James Harris “Jim” Simons (born in 1938) is an American mathematician, academic, trader, and philanthropist.

In 1982, Simons started Renaissance Technologies, a private investment firm located in New York with over $15 billion under management; Simons remains at the helm, as CEO, of what is currently one of the world’s most successful hedge funds. Simons is estimated to have a net worth about $8.5 billion.

Simons lives with his wife in Manhattan and Long Island, and is the father of three children.

Simons shuns the limelight and almost never gives interviews.

On October 10, 2009, Simons declared that he would retire on January 1, 2010 but remain at Renaissance in the capacity of a nonexecutive chairman.

Early life and career

Jim Simons’ father was a shoe factory owner in Massachusetts. Simons received his B.S. degree in mathematics from the Massachusetts Institute of Technology in 1958. In 1961, at the age of 23, Simon received his Ph.D. degree in mathematics from the University of California, Berkeley. From 1964 to 1968 he worked on the research staff of the Communications Research Division of the Institute for Defense Analyses (IDA). Simons also taught mathematics at the Massachusetts Institute of Technology and Harvard University. In 1968, he was appointed chairman of the at Stony Brook University math department.

In 1976, James Harris Simons was the winner of the American Mathematical Society’s Oswald Veblen Prize in Geometry.
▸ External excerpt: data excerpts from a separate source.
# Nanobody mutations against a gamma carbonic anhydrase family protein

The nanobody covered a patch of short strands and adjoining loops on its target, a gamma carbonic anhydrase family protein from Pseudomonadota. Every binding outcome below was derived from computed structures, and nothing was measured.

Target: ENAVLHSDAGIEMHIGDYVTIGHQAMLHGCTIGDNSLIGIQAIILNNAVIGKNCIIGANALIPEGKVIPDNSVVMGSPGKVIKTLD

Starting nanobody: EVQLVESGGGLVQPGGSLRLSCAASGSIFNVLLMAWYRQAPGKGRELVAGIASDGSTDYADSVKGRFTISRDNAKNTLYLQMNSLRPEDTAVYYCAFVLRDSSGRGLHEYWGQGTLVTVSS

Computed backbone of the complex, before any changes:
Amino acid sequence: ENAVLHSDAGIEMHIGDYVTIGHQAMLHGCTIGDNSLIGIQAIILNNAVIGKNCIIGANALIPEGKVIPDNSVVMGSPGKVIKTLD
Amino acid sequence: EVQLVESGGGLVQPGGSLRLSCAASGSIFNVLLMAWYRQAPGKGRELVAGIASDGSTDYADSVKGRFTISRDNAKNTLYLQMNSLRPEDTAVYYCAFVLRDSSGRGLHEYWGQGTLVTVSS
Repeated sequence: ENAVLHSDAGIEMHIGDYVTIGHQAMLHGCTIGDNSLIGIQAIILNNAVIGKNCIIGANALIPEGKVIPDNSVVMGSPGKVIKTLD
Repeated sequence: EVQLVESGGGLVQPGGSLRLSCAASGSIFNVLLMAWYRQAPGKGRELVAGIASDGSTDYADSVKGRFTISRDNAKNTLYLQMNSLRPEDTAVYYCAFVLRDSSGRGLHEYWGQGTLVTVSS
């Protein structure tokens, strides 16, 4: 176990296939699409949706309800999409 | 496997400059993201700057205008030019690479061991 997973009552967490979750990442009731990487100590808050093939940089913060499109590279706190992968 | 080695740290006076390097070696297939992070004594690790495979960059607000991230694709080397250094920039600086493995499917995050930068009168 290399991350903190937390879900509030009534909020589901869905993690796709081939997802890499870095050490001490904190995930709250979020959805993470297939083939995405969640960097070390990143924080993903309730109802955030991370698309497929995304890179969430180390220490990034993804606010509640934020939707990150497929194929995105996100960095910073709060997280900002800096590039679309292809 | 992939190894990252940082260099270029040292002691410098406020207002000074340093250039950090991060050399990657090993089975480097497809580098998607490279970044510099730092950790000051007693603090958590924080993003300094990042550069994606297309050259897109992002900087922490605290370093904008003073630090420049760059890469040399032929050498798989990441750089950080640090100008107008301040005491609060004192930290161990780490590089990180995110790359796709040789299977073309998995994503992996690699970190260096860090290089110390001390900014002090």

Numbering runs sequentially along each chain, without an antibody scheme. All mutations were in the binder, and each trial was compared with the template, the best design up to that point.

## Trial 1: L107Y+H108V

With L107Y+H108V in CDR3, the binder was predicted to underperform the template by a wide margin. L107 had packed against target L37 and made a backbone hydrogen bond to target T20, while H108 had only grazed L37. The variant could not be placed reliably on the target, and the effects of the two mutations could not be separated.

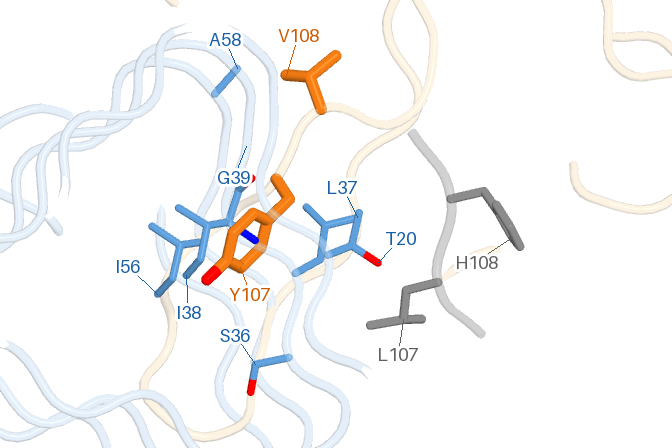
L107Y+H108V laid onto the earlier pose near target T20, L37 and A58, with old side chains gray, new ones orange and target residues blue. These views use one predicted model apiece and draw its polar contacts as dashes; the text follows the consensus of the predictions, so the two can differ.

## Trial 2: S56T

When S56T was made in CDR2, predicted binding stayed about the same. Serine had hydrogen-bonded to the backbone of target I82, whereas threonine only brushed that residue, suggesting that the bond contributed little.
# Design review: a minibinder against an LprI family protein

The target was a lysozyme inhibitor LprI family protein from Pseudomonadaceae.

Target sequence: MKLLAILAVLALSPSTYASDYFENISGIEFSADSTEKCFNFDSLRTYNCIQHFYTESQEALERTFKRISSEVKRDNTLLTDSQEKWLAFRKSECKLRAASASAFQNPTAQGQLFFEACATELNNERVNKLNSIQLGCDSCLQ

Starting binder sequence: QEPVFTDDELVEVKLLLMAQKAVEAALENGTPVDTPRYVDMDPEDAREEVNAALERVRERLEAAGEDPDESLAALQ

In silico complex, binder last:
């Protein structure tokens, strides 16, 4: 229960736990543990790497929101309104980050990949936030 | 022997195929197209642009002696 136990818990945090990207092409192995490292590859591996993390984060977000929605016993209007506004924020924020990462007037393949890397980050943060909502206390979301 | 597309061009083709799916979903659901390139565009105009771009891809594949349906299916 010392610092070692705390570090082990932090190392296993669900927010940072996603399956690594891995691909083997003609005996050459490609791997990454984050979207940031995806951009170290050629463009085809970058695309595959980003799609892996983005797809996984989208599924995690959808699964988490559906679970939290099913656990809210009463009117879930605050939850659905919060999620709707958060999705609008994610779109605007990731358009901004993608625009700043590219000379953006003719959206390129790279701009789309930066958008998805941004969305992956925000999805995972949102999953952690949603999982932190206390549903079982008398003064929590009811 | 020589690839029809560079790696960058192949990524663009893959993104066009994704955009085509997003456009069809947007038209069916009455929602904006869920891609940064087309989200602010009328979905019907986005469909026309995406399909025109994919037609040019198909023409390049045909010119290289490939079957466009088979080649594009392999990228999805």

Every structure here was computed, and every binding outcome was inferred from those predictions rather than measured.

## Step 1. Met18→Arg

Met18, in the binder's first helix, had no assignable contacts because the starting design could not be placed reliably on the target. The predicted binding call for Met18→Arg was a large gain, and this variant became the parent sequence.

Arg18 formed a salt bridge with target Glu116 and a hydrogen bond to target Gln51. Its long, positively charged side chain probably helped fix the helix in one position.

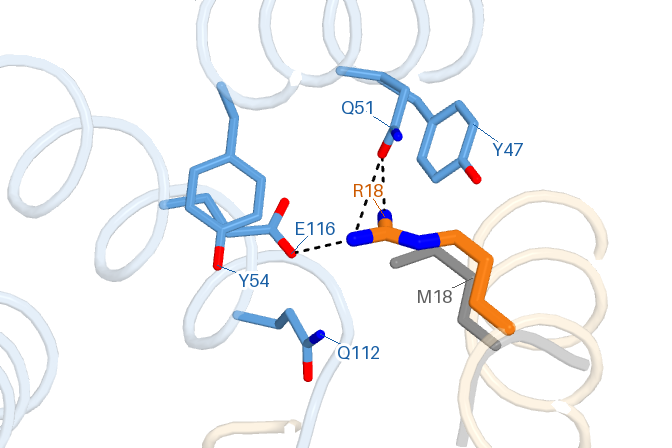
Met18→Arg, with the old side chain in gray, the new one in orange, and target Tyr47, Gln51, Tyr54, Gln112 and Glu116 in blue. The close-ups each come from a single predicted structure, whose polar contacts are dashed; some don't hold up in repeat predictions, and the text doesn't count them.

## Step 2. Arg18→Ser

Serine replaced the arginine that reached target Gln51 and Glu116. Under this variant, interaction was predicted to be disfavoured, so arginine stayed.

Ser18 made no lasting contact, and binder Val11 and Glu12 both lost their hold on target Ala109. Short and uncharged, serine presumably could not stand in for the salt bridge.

Simons’ most influential research concerned the discovery and application of certain geometric measurements, and it resulted in the Chern-Simons form (sometimes known as Chern-Simons invariants, or Chern-Simons theory). In 1974, his theory was published in Characteristic Forms and Geometric Invariants, authored together with the differential geometer Shiing-Shen Chern. The theory is used in theoretical physics, especially string theory.

In 1978, he abandoned academia to run an investment fund trading in commodities and financial instruments on a discretionary basis.